Dana A., age 39, went to a Philadelphia Planned Parenthood in February of 2003 to have her contraceptive implant rods removed by Dr. Joel Lebed. According to her lawsuit, Lebed was "inexperienced" in removing the rods, and made several painful attempts to do the procedure. He "gave up after a lot of pain and tears," said Dana's attorney, and another PP doctor, Janet Wilson, finished the job.
The removal left Dana debilitated by pain which began in her arm and spread to the entire left side of her body. She was diagnosed with complex regional pain syndrome (RPS), a chronic pain condition. Surgery to attempt to correct the problem turned out to have been unnecessary and only made Dana's condition worse.

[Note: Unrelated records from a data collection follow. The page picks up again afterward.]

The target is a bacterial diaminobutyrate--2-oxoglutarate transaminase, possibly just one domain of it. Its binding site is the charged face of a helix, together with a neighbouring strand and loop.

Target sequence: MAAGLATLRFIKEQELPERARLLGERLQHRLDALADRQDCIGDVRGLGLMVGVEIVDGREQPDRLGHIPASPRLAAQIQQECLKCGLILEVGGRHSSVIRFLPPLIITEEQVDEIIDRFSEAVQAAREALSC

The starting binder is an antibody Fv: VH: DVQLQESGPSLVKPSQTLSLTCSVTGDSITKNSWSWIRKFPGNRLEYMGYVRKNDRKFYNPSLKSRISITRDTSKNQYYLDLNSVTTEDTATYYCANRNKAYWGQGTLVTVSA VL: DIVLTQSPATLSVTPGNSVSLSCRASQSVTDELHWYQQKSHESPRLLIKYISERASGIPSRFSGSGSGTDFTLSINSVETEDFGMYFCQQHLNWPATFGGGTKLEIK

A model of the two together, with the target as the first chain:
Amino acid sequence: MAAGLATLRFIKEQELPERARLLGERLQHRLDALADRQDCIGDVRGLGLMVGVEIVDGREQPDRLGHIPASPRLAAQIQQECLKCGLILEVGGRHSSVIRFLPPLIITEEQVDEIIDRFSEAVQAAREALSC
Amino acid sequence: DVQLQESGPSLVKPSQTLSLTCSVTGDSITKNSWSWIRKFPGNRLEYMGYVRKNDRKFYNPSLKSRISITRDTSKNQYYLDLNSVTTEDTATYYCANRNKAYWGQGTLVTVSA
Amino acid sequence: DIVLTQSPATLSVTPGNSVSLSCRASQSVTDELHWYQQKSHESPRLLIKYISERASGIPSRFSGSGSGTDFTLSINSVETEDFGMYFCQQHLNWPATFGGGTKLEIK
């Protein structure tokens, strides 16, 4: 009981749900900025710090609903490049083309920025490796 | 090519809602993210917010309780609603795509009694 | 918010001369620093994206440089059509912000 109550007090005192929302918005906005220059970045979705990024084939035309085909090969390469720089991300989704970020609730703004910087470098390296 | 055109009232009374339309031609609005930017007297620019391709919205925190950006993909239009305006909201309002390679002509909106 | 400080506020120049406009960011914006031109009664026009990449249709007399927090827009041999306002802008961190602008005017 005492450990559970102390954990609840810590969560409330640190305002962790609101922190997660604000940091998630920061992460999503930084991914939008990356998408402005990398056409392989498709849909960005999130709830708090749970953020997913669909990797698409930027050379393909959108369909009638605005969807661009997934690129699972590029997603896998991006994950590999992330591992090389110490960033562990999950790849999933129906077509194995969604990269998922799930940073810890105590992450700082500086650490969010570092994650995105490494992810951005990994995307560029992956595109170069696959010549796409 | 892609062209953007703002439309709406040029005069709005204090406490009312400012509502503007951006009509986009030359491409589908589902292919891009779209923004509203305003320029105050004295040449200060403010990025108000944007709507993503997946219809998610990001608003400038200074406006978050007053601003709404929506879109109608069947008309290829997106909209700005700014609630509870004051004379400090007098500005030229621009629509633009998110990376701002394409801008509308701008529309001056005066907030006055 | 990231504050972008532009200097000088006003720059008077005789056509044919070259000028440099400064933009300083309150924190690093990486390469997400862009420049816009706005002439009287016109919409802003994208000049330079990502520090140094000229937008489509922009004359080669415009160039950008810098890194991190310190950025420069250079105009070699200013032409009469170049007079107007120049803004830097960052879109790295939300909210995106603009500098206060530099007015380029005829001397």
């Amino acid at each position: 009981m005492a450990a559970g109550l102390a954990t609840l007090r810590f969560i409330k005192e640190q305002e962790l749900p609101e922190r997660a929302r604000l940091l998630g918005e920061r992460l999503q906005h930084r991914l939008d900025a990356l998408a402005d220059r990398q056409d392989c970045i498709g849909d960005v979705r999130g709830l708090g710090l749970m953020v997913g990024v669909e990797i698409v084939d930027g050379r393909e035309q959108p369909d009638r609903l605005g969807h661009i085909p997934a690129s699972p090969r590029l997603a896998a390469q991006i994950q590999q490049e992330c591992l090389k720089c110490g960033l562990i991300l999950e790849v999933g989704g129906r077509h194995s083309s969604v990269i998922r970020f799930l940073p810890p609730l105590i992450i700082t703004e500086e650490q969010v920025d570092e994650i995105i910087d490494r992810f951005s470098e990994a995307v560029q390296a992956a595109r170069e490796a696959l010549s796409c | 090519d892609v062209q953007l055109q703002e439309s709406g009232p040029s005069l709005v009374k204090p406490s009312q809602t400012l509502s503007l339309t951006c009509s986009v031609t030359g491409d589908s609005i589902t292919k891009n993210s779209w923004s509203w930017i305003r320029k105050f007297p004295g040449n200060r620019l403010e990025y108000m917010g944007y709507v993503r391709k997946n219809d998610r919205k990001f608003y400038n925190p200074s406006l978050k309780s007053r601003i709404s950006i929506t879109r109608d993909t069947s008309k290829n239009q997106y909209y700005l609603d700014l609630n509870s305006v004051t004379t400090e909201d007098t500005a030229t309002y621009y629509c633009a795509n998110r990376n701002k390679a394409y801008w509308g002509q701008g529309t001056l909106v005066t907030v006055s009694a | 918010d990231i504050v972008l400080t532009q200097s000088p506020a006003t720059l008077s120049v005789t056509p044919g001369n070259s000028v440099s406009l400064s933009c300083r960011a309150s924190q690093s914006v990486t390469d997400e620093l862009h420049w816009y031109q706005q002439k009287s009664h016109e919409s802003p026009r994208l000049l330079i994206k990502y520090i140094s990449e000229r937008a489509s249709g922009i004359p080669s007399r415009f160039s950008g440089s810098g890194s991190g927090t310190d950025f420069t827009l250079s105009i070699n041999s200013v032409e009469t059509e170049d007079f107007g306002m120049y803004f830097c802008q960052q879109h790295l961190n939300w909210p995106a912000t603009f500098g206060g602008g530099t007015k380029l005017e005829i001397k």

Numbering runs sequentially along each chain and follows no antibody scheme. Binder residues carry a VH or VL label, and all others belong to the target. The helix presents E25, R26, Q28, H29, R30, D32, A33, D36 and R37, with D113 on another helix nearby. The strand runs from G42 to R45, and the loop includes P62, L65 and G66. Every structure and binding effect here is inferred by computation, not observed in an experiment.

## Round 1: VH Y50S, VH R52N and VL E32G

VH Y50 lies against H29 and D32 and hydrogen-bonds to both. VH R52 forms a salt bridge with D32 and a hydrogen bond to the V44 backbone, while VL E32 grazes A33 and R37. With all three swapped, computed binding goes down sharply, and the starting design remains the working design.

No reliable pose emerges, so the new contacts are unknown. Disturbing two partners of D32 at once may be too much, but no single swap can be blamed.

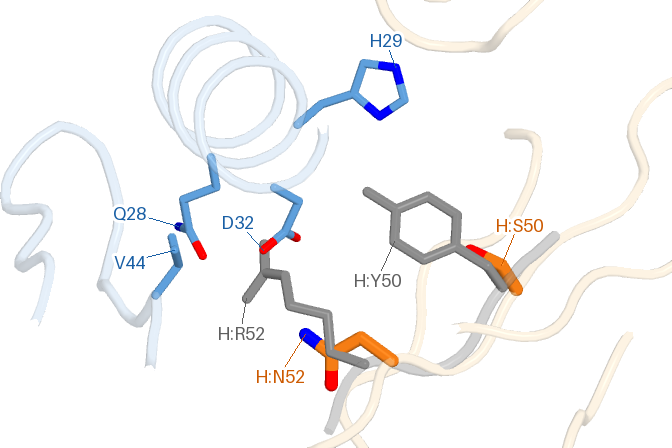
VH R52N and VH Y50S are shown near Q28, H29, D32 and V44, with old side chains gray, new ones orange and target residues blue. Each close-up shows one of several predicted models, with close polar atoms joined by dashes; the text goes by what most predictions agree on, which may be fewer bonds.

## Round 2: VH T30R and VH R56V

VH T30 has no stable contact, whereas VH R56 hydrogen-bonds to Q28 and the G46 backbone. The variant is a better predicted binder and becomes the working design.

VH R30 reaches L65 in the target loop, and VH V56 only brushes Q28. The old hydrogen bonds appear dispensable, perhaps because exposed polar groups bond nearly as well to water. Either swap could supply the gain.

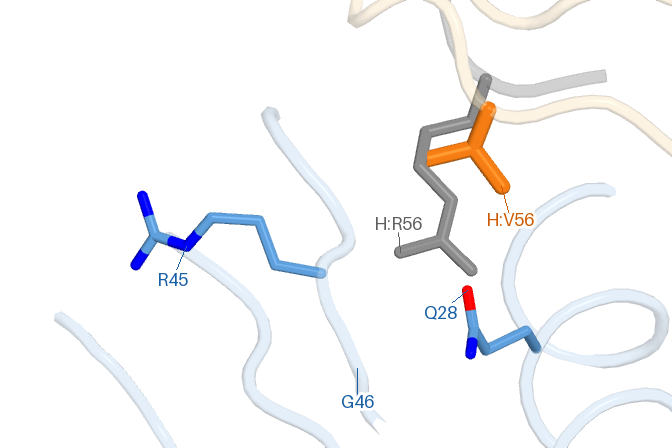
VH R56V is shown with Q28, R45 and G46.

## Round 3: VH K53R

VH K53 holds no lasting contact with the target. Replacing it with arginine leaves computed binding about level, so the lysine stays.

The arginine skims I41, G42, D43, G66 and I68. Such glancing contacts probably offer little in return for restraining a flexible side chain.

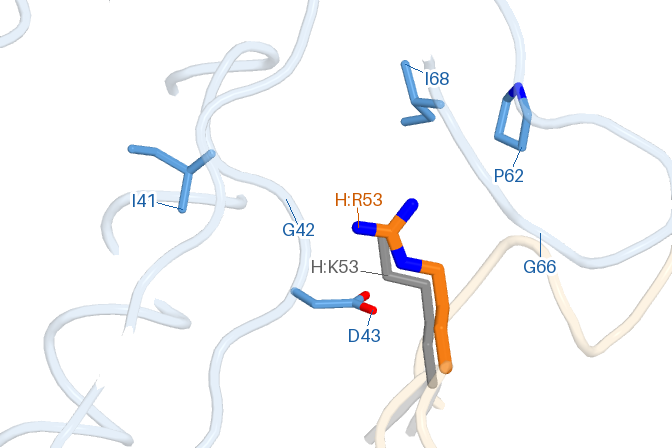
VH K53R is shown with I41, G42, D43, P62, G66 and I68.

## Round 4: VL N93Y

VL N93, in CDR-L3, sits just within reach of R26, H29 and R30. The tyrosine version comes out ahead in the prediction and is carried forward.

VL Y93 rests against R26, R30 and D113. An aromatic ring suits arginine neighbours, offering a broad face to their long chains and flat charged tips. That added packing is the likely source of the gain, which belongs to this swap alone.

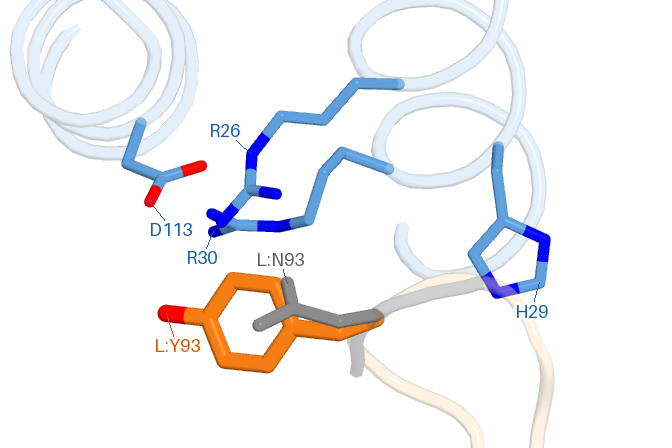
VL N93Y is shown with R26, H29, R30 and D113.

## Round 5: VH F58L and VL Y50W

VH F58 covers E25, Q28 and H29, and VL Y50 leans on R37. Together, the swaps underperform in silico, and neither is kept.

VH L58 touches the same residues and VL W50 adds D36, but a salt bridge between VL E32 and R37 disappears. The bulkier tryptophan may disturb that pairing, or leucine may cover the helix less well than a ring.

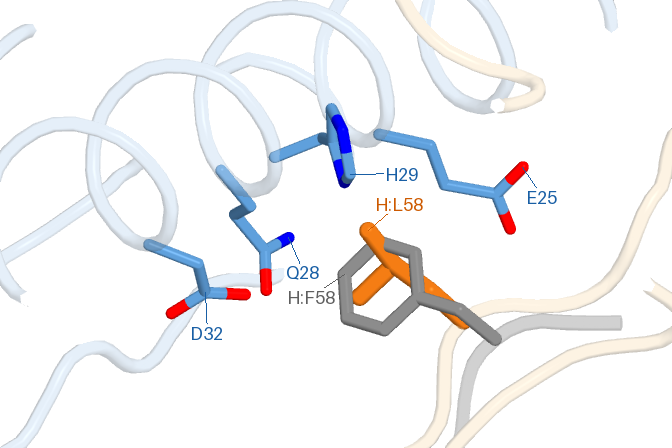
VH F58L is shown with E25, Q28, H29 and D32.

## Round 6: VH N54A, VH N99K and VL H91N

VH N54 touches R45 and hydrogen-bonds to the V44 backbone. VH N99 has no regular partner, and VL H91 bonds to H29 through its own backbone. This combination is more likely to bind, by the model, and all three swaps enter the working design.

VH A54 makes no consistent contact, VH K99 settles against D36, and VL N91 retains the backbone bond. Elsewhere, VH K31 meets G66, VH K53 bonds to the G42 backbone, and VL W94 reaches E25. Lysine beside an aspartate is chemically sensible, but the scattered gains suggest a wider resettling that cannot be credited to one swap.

An article in the July, 2006 issue of the American Journal of Obstetrics and Gynecology, titled "Nerve injury caused by removal of an implantable hormonal contraceptive" warns of the risk of nerve damage:
Implanon (a brand of contraceptive implant rods) insertion and removal are relatively uncomplicated procedures in the hands of medical professionals familiar with the technique. However, injury to branches of the medial antebrachial cutaneous nerve during Implanon insertion and removal can result in impaired sensibility, severe localized pain, or the formation of painful neuroma that can be quite devastating to the patient.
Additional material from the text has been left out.